En esas estamos. La controversia sobre los componentes del Programa de Alimentación Escolar –PAE– sigue candente. Y seguirá candente. Porque los niños y los jóvenes tienen hambre. Llegan al colegio con hambre y se van del colegio con hambre. Estamos ante el fenómeno que los abuelos llamaban “hambre vieja”. Ellos no tienen la culpa. Es más, no pidieron ser traídos al mundo. Son inocentes. Están aquí y hay que alimentarlos responsablemente.
Con todo, seguimos y nos declaramos convencidos de que es más barato educar a un niño, incluyendo su ración diaria de alimentos y las administraciones distritales, municipales, departamentales y nacionales están en deuda con el suministro de libros y útiles anualmente. Vamos avanzando. El suministro de alimentos ya es un gran paso y se está a la espera de los otros pasos.
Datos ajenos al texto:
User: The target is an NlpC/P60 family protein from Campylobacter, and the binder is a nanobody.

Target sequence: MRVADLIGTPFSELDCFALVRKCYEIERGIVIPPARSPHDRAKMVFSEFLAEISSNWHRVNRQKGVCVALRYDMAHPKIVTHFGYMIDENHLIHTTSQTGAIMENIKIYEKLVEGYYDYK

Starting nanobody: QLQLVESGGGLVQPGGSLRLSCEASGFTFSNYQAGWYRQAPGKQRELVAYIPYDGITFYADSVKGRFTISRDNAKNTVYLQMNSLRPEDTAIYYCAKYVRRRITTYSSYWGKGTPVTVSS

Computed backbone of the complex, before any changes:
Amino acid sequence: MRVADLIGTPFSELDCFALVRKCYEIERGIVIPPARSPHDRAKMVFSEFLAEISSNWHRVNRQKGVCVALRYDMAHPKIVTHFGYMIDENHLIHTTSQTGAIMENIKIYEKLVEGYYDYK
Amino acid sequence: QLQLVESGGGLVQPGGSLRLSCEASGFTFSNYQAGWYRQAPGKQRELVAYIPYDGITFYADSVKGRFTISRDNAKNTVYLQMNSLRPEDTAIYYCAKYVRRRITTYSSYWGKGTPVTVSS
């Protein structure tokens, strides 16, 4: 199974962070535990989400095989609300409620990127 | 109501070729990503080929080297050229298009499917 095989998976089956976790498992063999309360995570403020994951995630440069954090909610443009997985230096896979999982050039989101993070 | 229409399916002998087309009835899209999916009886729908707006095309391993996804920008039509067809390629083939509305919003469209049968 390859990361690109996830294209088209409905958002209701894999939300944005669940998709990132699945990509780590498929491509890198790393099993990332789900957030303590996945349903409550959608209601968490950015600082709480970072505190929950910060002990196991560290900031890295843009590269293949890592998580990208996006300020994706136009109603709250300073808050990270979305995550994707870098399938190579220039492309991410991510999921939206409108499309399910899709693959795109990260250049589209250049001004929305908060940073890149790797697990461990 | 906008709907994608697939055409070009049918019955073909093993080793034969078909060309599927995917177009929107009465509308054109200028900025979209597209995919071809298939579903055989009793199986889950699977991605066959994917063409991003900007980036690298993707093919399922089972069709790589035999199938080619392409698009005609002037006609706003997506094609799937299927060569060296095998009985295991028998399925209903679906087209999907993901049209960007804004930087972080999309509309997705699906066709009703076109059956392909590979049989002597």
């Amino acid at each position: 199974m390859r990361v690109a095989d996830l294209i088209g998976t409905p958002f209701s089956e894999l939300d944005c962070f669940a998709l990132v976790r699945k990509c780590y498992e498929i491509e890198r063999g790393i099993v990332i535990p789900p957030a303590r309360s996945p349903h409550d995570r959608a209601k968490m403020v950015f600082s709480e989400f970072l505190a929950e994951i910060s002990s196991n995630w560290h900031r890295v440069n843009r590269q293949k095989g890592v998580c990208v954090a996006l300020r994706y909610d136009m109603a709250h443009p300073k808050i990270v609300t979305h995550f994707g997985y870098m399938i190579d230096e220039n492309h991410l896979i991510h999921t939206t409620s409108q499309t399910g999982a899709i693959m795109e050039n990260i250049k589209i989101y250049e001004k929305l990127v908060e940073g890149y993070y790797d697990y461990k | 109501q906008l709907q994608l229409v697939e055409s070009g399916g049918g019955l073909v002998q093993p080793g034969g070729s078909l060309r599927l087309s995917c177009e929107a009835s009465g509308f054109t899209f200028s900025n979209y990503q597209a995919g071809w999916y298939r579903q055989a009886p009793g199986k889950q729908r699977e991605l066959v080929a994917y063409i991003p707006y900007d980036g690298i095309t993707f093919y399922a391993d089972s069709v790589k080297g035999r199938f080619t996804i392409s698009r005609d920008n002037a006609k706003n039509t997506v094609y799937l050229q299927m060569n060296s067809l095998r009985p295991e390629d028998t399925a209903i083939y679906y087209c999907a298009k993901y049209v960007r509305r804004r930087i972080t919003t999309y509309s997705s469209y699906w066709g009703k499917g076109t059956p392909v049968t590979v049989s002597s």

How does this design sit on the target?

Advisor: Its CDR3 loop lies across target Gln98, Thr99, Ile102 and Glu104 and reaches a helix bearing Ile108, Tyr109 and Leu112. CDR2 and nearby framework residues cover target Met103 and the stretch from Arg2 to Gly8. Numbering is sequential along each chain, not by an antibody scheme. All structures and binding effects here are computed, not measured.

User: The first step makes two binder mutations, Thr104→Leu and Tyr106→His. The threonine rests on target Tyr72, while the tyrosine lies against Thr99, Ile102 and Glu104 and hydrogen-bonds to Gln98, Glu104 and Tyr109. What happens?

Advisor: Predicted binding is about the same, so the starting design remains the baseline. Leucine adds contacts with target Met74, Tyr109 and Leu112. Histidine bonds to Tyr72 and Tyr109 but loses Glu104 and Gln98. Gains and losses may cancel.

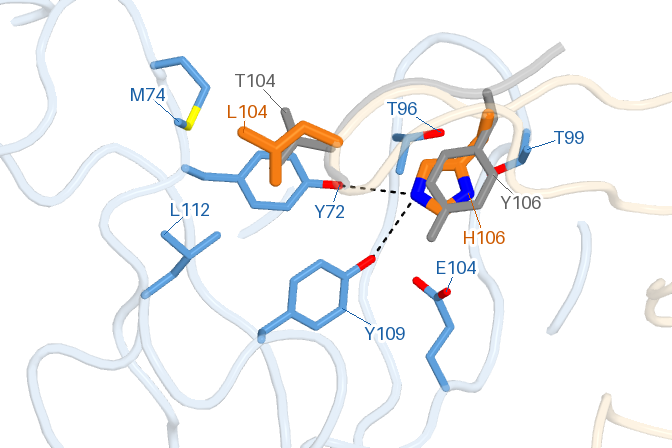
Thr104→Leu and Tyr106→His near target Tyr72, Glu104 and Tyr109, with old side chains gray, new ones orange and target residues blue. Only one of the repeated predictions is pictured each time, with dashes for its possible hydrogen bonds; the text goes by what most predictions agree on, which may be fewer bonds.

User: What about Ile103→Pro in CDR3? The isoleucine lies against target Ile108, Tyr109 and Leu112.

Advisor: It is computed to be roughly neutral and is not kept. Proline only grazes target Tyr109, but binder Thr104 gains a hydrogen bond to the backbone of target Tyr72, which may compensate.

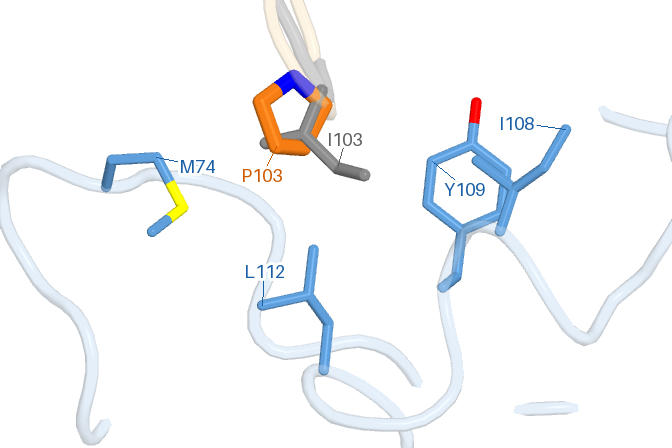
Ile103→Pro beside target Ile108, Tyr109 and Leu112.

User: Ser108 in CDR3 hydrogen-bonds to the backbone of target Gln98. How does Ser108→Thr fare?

Y es entonces cuando nos vamos al otro extremo. El niño que no supo lo que es hacer parte de una institución educativa. El menor que no tuvo oportunidad de socializar con los otros niños de su edad y aprender allí los valores necesarios como el amor y el compartir para integrarse sanamente a una sociedad. El niño que sólo aprendió a golpe y porrazo lo que la vida le fue enseñando y aplica esas enseñanzas para sobrevivir, no importa que para lograr sus objetivos tenga que recurrir a la violencia y pisotear los intereses y aspiraciones de sus semejantes. Ese niño crece y sin darse cuenta, porque no está facultado para ello, se convierte en un peligroso delincuente que ataca, con razón o sin ella, todo lo que se le ponga por delante.
¿Cuál es la respuesta de la sociedad? Esa sociedad que le negó la oportunidad de estudiar a ese niño y de satisfacer sus necesidades básicas, ahora, que es un ser humano adulto (hombre-mujer), lo condena. Lo encierra en un costoso centro carcelario en donde tiene que darle el desayuno, el almuerzo y la cena que le negó durante su niñez. Ahora tiene que reeducarlo.
Y en eso se irán muchos años, aunque los resultados no sean los mejores porque esos centros de reeducación no están cumpliendo sus objetivos y sólo han servido para que el joven delincuente salga graduado de delincuente profesional y con más charreteras de cuando entró. Paradojas de la vida. O educamos al niño o sufrimos las consecuencias.